Which lines of the data below hold "against"? Copy each of them.

--- DATA FOR ANALYSIS Enclosed Below ---

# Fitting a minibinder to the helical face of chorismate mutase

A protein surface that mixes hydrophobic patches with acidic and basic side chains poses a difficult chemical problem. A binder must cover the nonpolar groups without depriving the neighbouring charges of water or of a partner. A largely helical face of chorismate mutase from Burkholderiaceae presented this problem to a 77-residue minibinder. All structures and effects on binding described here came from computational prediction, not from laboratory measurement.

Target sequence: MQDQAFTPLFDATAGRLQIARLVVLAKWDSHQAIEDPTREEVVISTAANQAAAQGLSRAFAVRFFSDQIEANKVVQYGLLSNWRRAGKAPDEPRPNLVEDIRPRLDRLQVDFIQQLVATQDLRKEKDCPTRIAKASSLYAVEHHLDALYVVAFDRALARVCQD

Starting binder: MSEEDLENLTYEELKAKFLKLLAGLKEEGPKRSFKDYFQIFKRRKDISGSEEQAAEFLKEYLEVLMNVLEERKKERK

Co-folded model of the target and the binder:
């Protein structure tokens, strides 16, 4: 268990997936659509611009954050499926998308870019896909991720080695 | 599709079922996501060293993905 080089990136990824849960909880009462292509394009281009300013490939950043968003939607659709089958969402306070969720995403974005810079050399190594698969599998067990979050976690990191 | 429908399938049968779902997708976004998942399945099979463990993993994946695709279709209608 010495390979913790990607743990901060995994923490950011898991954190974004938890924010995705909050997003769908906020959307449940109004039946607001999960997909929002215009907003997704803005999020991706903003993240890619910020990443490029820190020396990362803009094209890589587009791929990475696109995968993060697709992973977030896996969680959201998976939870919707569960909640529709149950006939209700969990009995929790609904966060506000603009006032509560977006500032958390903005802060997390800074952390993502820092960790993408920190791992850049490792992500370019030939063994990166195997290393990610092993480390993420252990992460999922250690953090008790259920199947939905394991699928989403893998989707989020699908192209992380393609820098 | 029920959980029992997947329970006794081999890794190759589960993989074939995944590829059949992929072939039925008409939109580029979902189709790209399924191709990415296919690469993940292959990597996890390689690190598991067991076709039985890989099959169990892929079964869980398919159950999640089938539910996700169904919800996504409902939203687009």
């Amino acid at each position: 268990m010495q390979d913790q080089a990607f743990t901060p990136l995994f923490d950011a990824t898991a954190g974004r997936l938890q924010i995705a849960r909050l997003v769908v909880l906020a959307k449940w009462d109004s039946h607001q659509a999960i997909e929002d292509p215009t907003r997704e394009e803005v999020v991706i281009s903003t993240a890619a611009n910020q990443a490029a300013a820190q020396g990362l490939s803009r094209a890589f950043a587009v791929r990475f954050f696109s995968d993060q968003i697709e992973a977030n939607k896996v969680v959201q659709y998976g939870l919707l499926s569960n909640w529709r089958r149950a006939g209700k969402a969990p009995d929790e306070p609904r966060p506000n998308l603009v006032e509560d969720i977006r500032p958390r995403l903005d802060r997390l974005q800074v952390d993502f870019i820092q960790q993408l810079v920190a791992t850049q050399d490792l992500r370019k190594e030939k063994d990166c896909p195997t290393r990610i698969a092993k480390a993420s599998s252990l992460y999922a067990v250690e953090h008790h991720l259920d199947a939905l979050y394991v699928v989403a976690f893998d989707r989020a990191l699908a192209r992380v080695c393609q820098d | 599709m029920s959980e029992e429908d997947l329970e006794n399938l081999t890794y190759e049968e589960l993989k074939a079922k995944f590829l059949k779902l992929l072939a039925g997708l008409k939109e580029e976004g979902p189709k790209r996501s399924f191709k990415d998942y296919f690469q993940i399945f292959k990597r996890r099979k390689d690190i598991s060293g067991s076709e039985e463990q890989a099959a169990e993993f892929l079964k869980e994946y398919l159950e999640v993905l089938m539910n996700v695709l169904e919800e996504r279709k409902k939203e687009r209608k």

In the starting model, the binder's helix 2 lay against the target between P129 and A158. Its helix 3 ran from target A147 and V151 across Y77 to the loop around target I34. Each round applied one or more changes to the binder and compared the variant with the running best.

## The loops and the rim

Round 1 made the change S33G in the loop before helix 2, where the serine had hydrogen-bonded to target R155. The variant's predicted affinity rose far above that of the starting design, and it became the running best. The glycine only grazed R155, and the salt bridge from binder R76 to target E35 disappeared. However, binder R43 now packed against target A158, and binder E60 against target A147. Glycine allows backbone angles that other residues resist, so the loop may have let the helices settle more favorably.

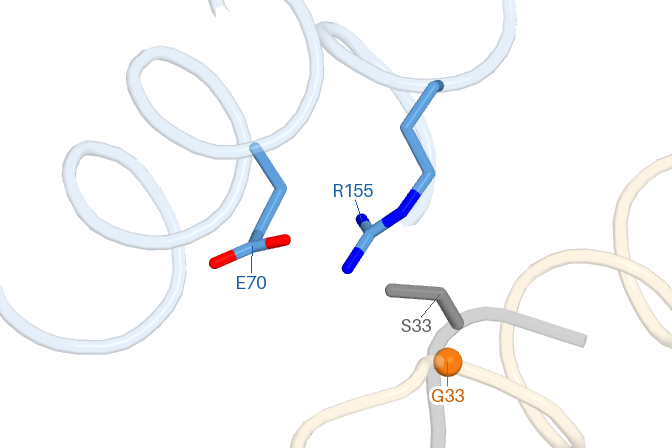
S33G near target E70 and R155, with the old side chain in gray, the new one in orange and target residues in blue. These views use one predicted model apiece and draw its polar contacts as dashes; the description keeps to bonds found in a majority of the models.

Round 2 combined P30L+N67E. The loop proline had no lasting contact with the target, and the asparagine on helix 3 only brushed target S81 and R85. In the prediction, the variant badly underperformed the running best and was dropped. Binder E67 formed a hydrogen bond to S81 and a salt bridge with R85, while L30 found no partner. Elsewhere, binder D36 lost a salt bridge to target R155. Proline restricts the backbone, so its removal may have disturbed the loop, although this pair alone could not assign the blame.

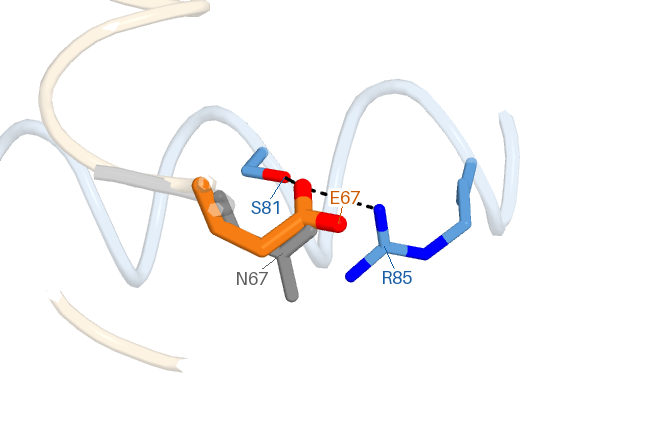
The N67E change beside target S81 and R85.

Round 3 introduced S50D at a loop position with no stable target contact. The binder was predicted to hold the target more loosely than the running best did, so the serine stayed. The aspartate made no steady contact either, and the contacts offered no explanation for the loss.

--- End of Enclosed DATA FOR ANALYSIS ---

- WRITTEN SOLUTION -
In the starting model, the binder's helix 2 lay against the target between P129 and A158. Its helix 3 ran from target A147 and V151 across Y77 to the loop around target I34. Each round applied one or more changes to the binder and compared the variant with the running best.
Round 1 made the change S33G in the loop before helix 2, where the serine had hydrogen-bonded to target R155. The variant's predicted affinity rose far above that of the starting design, and it became the running best. The glycine only grazed R155, and the salt bridge from binder R76 to target E35 disappeared. However, binder R43 now packed against target A158, and binder E60 against target A147. Glycine allows backbone angles that other residues resist, so the loop may have let the helices settle more favorably.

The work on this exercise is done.